The IMF's analyses of the Danish economy

Abstract icon Following its recent Article IV mission in Denmark, the International Monetary Fund, IMF, concludes that Denmark has achieved an impressive post-pandemic recovery, with the output and employment level now well above its pre-pandemic trajectory, contributing to inflationary pressures. More recently, there are signs that economic activity has started slowing, and high inflation, tightening financial conditions, and weaker external demand will weigh on the outlook. The financial system has remained stable, although house prices have fallen. The medium-term growth outlook remains modest, reflecting well-known demographic headwinds in Denmark and lower global growth.
Every year, a team of IMF economists visits Denmark to analyse the Danish economy. Half a year in advance, the IMF makes preparatory visits, known as interim visits. This is part of the IMF's surveillance of its member countries' economic development. During the visit, the IMF meets with relevant ministries, advisory bodies, trade and industry associations, and private sector participants. Among other things, the IMF's analysis includes recommendations for reforms of the national economy and is summarised in an Article IV report, which is compulsory according to article IV the IMF's Articles of Agreement, hence the name.

Since 1999, the IMF has prepared in-depth analyses of the financial system in connection with its Financial Sector Assessment Program (FSAP). The purpose is to reduce the risk of crises in the international financial markets.
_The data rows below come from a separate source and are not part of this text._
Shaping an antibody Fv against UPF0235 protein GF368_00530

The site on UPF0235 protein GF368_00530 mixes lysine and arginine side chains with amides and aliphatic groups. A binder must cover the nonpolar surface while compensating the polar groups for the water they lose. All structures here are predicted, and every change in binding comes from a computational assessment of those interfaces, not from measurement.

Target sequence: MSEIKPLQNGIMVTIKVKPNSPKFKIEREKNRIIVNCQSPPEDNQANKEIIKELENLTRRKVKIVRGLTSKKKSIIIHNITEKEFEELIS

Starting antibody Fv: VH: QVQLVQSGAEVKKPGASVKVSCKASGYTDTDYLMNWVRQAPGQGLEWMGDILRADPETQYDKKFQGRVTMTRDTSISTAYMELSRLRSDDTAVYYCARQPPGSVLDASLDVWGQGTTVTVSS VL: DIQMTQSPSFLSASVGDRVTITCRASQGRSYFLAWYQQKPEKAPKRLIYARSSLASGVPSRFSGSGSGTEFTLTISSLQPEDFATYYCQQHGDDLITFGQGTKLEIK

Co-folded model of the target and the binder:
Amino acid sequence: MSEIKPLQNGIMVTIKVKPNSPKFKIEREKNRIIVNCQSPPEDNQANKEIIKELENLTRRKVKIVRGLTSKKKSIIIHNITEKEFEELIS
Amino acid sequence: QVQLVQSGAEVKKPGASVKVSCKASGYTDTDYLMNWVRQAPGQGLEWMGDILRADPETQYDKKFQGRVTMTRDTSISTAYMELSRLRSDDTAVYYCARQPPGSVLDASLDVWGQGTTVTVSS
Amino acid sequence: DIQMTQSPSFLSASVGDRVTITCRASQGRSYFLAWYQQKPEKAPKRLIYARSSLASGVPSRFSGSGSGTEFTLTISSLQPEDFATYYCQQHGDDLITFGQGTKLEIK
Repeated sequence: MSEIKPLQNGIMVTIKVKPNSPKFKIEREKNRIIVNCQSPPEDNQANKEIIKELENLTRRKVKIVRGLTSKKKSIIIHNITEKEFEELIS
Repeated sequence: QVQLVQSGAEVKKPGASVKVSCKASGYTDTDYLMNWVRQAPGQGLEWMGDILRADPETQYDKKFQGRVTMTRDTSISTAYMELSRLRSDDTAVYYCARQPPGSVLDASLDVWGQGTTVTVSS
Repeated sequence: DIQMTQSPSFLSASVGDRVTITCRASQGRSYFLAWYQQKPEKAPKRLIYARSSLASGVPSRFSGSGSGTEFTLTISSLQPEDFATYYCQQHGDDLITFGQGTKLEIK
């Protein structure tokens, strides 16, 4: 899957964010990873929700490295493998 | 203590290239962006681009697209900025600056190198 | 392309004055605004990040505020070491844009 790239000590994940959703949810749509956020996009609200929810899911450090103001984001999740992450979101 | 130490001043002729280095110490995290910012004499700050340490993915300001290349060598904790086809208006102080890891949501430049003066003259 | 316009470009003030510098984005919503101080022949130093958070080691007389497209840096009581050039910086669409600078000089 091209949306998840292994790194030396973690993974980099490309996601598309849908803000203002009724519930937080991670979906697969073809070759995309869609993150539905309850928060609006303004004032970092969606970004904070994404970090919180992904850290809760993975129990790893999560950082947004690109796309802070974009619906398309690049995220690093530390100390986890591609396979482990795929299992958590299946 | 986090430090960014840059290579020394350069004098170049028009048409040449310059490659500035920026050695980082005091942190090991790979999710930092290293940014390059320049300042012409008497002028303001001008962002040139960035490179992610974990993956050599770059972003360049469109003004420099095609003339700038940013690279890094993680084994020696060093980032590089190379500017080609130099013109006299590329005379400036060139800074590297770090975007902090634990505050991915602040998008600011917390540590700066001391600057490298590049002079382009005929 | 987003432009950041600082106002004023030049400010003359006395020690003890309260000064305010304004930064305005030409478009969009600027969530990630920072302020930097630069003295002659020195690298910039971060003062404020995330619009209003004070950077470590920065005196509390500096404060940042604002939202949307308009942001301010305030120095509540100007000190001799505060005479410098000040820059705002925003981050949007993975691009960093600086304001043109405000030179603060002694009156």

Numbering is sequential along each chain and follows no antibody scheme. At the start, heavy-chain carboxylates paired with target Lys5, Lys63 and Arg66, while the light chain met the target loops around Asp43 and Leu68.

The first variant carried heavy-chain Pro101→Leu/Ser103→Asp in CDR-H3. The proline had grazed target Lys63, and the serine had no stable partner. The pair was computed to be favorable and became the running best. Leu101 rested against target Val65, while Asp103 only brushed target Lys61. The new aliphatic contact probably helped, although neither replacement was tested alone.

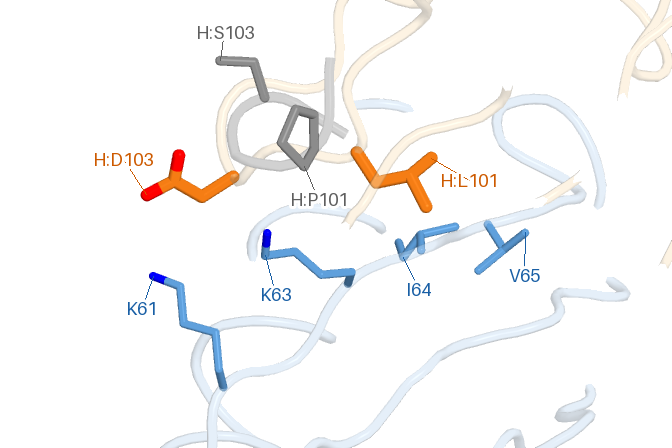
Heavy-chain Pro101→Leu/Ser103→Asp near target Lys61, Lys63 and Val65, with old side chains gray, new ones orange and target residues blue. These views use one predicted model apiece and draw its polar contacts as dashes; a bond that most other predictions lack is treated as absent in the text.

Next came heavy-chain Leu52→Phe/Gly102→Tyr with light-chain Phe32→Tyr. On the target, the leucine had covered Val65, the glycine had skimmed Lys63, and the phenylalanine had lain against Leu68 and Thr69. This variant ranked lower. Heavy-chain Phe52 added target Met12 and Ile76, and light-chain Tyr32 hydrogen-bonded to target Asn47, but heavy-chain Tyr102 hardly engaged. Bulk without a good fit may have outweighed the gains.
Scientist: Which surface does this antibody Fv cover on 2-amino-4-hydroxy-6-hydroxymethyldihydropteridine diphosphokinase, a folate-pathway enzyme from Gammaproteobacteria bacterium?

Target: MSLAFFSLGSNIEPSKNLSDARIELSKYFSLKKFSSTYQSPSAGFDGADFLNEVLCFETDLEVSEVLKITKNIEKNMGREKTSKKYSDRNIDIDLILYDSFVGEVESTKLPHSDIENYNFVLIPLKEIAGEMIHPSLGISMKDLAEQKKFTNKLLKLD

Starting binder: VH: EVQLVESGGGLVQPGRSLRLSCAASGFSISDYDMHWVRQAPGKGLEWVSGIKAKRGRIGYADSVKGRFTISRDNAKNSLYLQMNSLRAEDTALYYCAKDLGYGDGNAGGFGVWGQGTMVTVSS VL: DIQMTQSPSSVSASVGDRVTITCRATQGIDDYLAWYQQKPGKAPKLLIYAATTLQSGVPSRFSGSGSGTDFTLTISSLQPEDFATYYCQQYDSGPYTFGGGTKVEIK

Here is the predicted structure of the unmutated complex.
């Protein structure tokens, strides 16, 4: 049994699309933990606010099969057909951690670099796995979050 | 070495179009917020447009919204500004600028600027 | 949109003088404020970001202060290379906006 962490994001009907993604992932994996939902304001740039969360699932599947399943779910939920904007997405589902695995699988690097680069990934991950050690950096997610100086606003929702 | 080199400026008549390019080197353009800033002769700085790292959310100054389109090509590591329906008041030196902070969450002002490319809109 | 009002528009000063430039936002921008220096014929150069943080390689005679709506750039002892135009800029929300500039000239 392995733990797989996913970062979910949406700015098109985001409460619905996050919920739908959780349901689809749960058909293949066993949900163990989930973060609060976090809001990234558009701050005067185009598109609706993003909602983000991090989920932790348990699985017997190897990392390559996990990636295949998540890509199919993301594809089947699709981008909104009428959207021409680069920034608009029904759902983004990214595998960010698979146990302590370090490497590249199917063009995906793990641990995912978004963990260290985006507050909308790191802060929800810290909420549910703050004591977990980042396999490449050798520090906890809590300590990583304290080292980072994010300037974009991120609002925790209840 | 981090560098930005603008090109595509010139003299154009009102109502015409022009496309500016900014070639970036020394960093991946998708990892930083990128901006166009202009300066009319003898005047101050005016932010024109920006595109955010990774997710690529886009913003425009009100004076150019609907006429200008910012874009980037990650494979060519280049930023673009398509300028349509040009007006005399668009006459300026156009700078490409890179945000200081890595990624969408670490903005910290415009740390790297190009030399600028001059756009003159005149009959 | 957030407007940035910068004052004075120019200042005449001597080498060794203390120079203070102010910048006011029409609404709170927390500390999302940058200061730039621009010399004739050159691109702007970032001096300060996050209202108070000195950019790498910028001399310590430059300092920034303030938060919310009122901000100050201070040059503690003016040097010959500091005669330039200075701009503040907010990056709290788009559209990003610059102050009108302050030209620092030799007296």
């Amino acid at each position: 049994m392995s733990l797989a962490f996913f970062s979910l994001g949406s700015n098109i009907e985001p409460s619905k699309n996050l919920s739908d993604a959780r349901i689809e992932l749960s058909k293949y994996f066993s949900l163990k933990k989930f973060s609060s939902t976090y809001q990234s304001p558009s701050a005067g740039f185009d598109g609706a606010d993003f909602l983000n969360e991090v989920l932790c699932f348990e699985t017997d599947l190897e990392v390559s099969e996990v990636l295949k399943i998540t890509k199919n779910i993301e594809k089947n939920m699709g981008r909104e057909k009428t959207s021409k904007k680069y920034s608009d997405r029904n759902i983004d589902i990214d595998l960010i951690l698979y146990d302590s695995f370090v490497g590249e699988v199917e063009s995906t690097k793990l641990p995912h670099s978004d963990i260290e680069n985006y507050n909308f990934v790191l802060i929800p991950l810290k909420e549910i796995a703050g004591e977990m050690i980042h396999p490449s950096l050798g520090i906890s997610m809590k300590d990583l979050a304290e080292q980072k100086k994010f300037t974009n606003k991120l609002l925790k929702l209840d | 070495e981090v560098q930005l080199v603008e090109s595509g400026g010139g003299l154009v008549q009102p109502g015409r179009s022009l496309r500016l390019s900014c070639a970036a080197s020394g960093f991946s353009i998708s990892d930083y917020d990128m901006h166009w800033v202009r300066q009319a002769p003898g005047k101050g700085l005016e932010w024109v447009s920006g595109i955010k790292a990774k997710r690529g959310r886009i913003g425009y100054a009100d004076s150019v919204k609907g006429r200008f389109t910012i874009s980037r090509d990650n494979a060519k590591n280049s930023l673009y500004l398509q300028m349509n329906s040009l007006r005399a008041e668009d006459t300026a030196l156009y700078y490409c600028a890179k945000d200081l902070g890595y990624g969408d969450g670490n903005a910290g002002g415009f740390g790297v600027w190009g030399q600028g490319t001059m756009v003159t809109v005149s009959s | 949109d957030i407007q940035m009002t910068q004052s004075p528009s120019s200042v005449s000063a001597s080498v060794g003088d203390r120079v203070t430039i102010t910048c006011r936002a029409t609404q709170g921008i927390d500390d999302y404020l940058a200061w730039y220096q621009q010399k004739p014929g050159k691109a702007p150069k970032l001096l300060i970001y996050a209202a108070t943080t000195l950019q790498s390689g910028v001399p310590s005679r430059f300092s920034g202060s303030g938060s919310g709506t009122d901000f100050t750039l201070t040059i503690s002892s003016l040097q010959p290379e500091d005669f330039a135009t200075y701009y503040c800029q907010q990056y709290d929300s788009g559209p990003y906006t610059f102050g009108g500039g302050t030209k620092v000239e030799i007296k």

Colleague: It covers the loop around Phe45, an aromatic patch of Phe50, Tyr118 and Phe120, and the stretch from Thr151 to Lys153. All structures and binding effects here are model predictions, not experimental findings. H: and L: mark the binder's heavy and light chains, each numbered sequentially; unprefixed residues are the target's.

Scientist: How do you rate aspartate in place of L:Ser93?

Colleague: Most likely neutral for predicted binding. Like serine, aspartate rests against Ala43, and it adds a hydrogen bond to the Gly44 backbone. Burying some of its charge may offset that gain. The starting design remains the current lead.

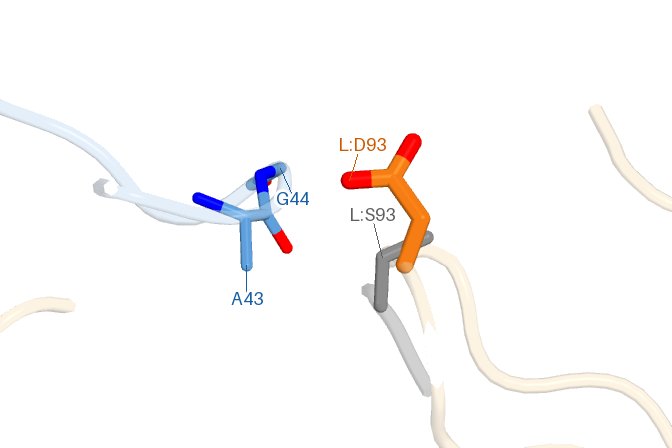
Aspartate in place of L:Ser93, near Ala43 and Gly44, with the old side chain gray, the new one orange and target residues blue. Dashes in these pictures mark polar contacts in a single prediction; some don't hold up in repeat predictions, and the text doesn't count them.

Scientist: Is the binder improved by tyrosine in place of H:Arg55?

Since the financial sector in Denmark has been assessed to be systemically important in the international financial system, Denmark will undergo the FSAP approx. every 5 years.

In its recent FSAP report, the IMF finds that the resilience of the Danish financial system has been strengthened since its most recent analysis from 2014. This is attributable mainly to the activation of macroprudential instruments, improved supervision of banks and insurers, and strengthened crisis management frameworks.